**What the task asks:** Please set down word for word every line from the one holding "M25Y, with the" to the end of the data below, both included.
[Start of Attachment]
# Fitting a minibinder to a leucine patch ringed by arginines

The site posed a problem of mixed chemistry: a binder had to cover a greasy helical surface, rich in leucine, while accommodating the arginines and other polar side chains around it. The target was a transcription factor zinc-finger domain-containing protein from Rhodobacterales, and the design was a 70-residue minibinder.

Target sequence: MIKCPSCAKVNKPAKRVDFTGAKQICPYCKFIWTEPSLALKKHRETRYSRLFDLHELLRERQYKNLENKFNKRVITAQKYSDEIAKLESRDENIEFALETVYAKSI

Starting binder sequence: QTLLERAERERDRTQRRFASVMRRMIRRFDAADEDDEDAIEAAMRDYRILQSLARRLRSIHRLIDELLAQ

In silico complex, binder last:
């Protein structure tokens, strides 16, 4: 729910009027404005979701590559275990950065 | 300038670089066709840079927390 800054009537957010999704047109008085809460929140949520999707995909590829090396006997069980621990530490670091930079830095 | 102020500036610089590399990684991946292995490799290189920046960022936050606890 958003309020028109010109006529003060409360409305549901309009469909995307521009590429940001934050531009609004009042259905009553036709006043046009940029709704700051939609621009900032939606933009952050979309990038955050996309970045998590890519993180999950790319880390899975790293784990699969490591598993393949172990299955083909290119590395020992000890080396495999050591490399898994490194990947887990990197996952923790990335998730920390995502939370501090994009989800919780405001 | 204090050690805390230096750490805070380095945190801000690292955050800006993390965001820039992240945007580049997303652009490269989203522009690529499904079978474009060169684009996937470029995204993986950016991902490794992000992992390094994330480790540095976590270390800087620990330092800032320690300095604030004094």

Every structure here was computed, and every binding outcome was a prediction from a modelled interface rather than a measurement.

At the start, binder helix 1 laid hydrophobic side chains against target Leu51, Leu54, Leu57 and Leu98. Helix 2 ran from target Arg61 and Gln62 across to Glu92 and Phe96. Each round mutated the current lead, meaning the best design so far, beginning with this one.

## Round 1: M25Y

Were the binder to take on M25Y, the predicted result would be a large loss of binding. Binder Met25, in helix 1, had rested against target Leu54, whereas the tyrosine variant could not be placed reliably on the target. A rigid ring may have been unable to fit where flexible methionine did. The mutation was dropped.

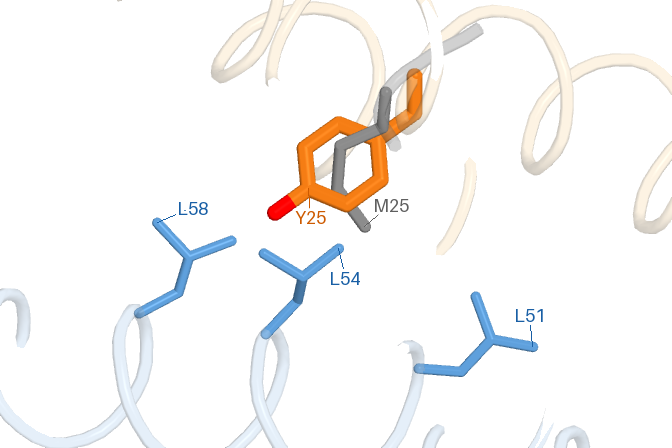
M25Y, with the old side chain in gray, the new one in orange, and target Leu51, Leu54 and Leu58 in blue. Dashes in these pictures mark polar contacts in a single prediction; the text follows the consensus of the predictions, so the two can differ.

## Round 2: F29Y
[End of Attachment]
**Result of the exercise:**
M25Y, with the old side chain in gray, the new one in orange, and target Leu51, Leu54 and Leu58 in blue. Dashes in these pictures mark polar contacts in a single prediction; the text follows the consensus of the predictions, so the two can differ.

## Round 2: F29Y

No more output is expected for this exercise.